Launched this week
TeleHealth Platform
AI-assisted teleconsultation from booking to e-prescription
6 followers
AI-assisted teleconsultation from booking to e-prescription
6 followers
AI-Powered Teleconsultation Platform Patients face fragmented booking and follow-up across channels, with weak continuity of care records. Clinicians spend significant time on documentation during and after consults, reducing throughput and quality of attention. India-specific requirements—DPDP consent, Telemedicine Practice Guidelines, PHI handling—must be designed in, not bolted on. AI in healthcare must augment clinicians without bypassing accountability for diagnosis or prescriptions.
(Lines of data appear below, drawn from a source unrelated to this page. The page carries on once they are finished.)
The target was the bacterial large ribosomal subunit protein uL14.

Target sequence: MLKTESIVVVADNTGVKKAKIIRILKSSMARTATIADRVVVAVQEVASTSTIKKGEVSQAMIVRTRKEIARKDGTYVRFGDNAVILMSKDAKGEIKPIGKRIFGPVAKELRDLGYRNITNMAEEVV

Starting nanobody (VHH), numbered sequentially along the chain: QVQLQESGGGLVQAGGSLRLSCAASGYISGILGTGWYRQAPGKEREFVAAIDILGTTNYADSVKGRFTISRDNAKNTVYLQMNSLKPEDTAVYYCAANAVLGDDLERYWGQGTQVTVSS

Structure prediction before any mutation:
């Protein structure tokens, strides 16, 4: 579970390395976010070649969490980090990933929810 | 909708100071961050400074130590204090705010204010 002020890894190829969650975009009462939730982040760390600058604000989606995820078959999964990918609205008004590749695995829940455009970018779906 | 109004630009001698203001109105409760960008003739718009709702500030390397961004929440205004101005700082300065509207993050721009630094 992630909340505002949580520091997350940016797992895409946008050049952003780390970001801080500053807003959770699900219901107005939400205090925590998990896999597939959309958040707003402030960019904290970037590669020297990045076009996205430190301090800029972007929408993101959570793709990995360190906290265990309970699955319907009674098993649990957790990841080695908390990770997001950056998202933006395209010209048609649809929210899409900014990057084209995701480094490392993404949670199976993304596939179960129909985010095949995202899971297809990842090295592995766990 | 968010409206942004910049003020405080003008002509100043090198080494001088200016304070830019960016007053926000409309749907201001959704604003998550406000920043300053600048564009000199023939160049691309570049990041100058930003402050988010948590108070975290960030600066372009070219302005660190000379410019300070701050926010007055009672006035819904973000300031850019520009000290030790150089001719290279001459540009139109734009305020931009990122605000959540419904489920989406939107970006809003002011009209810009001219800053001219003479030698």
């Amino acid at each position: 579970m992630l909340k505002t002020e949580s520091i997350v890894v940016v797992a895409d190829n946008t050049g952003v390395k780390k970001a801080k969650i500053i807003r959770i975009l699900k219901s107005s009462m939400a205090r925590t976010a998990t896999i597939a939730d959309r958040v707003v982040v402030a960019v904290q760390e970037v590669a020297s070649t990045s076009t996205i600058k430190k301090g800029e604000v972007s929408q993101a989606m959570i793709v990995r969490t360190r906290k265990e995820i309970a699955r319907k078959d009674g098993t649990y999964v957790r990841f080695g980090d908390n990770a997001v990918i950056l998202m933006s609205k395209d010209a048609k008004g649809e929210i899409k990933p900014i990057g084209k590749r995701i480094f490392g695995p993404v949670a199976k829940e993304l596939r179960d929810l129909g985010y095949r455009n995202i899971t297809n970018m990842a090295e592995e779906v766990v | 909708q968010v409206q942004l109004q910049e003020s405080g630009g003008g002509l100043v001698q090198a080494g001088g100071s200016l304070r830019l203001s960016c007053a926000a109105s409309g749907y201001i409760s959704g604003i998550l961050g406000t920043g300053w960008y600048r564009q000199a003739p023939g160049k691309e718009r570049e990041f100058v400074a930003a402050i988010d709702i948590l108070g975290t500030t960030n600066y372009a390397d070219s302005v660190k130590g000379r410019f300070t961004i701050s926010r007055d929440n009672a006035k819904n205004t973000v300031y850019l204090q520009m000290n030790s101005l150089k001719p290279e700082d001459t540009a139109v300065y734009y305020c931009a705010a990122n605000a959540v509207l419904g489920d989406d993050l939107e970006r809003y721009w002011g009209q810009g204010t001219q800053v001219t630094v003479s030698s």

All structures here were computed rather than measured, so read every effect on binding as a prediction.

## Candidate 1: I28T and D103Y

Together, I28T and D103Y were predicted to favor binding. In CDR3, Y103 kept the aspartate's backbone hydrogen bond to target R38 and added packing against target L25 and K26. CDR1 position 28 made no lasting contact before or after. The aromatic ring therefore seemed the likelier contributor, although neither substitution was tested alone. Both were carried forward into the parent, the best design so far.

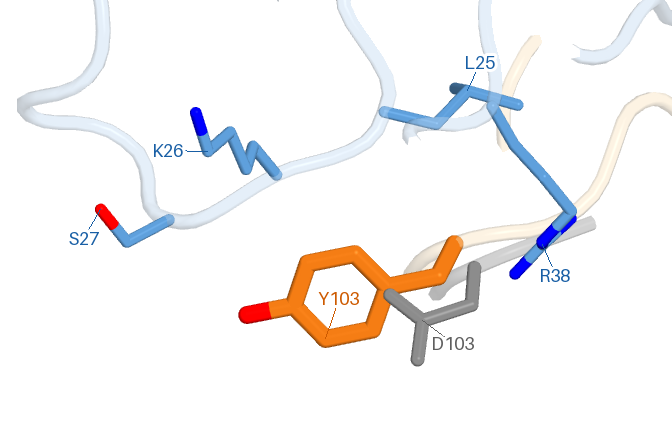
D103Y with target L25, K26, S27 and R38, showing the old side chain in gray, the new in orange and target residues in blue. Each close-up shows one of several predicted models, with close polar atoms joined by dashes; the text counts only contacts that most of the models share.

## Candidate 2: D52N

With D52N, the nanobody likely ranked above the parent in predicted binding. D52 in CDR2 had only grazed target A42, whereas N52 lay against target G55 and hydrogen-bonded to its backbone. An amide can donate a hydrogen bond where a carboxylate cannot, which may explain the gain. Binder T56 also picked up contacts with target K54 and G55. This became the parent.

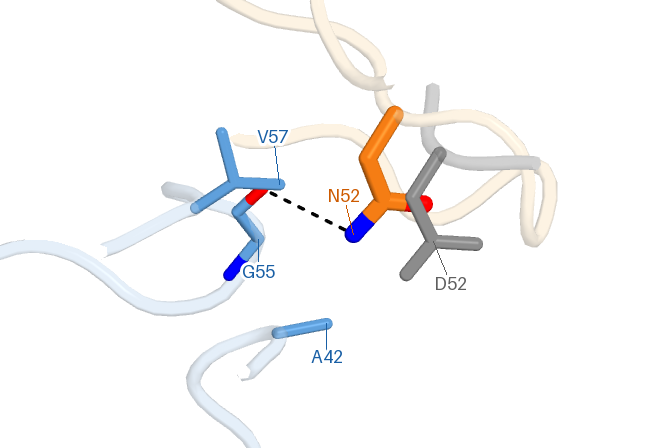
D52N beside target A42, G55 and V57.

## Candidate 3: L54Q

How does the platform handle the AI scribing during consults when the patient speaks in mixed Hindi-English or regional languages common in India?
@bulem234983 Right now, scribing runs on Whisper (transcription) → GPT-4o (SOAP note drafting). Whisper has some built-in multilingual support, so it partially handles Hindi and Hindi-English mixing already, but I haven't added anything specific for it yet, like language detection or normalizing mixed-script text before it hits GPT-4o. That's a real gap given how common code-switching is in Indian consults.
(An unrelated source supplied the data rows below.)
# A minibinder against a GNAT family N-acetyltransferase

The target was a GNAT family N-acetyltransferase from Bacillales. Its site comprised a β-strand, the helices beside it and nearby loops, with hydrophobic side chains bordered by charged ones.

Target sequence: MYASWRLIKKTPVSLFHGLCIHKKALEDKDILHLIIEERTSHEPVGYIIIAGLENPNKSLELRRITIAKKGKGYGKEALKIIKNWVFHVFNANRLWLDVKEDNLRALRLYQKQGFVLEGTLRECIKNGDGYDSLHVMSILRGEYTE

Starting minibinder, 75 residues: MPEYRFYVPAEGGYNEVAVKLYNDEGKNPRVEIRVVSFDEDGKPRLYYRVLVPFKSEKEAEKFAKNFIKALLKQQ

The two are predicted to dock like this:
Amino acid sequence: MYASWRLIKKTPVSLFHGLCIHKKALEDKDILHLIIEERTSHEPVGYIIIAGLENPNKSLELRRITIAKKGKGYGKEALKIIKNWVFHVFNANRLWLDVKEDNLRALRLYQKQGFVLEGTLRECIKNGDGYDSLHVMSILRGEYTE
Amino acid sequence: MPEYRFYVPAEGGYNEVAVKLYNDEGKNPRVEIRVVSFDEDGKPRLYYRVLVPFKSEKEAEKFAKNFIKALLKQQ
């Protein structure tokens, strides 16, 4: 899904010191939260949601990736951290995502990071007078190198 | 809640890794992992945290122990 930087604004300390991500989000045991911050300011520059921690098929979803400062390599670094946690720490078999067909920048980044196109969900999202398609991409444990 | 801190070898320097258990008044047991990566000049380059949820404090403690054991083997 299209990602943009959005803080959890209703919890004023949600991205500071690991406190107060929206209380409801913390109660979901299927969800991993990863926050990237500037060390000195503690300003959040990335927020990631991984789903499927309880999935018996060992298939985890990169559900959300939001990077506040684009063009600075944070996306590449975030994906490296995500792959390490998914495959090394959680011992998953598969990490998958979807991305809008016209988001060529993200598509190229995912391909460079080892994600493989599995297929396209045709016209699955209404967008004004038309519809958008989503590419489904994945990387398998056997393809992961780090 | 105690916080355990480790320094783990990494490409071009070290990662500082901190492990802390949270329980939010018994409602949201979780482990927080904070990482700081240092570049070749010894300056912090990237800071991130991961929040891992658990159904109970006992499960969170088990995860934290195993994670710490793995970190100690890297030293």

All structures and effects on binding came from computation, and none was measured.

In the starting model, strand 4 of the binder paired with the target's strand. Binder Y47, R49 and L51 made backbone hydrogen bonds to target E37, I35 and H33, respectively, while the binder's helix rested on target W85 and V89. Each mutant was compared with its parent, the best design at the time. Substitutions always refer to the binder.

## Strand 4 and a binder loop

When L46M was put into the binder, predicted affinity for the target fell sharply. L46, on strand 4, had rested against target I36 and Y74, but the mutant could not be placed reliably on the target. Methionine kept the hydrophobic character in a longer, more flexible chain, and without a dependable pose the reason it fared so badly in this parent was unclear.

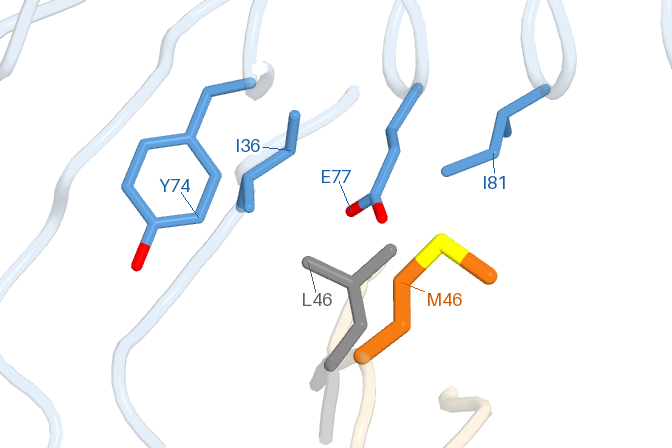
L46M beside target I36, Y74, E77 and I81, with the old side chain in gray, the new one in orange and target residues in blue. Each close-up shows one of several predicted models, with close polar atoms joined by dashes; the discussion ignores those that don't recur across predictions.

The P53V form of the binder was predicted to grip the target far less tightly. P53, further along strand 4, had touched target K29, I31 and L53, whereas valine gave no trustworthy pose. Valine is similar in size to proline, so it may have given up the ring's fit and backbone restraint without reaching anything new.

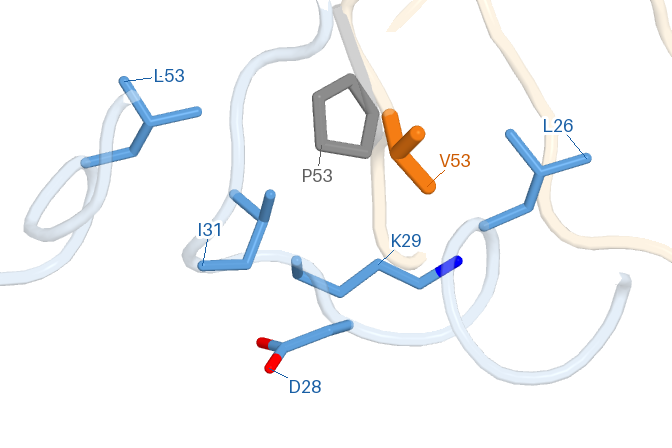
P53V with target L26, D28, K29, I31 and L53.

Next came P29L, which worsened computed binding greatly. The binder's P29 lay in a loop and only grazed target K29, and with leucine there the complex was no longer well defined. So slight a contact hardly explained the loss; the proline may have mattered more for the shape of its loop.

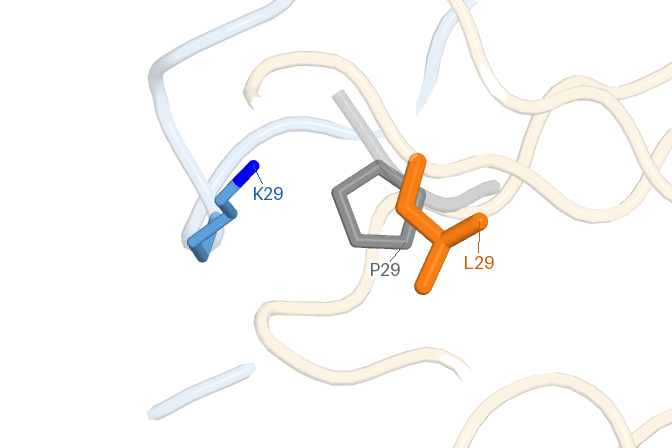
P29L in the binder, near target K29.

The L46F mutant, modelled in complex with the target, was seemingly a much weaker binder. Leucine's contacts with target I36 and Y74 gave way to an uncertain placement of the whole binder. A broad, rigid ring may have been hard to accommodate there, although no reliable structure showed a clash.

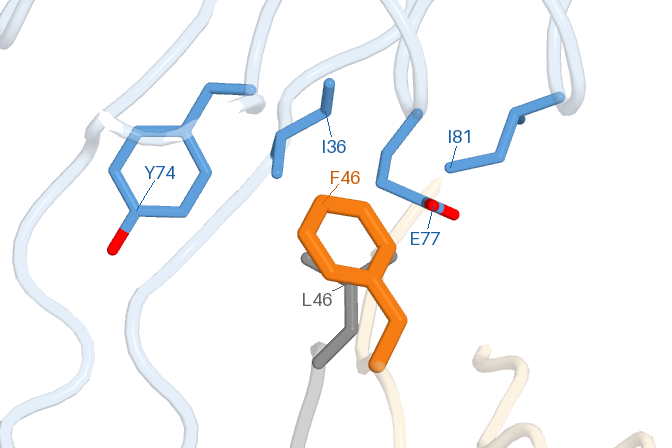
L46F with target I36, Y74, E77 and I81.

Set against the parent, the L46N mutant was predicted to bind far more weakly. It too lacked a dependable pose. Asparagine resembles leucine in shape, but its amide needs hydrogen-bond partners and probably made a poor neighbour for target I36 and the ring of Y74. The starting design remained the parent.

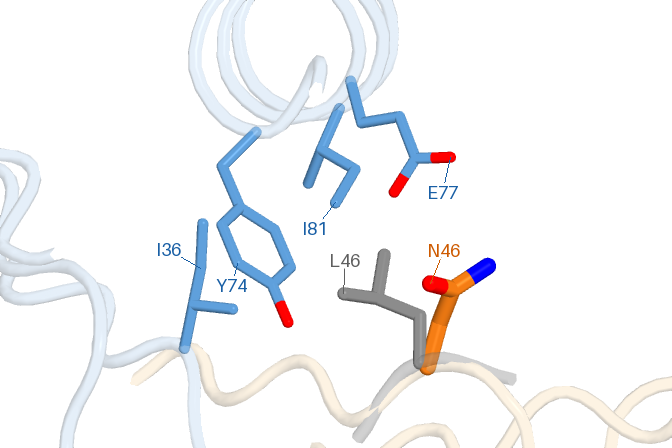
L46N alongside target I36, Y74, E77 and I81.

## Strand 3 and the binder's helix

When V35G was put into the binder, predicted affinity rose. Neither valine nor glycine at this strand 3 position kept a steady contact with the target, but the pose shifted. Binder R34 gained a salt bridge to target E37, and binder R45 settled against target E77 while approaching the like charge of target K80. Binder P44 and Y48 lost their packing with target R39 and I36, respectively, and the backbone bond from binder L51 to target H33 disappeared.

I am planning to fix it, and thinking to focus on three things:
Detect language per audio chunk instead of assuming English, so transcription doesn't default to poor guesses.
Clean up the transcript before it reaches GPT-4o Whisper often mixes Hindi written in Roman script with English inconsistently, so normalizing that first would help.
Prompt GPT-4o to expect code-switching tell it to treat Hindi-English mixing as normal, not something to 'fix' into pure English.
For now, the safety net is that clinicians should always review and edit the AI draft before it's finalized, so any transcription mix-ups get caught before they reach the patient record.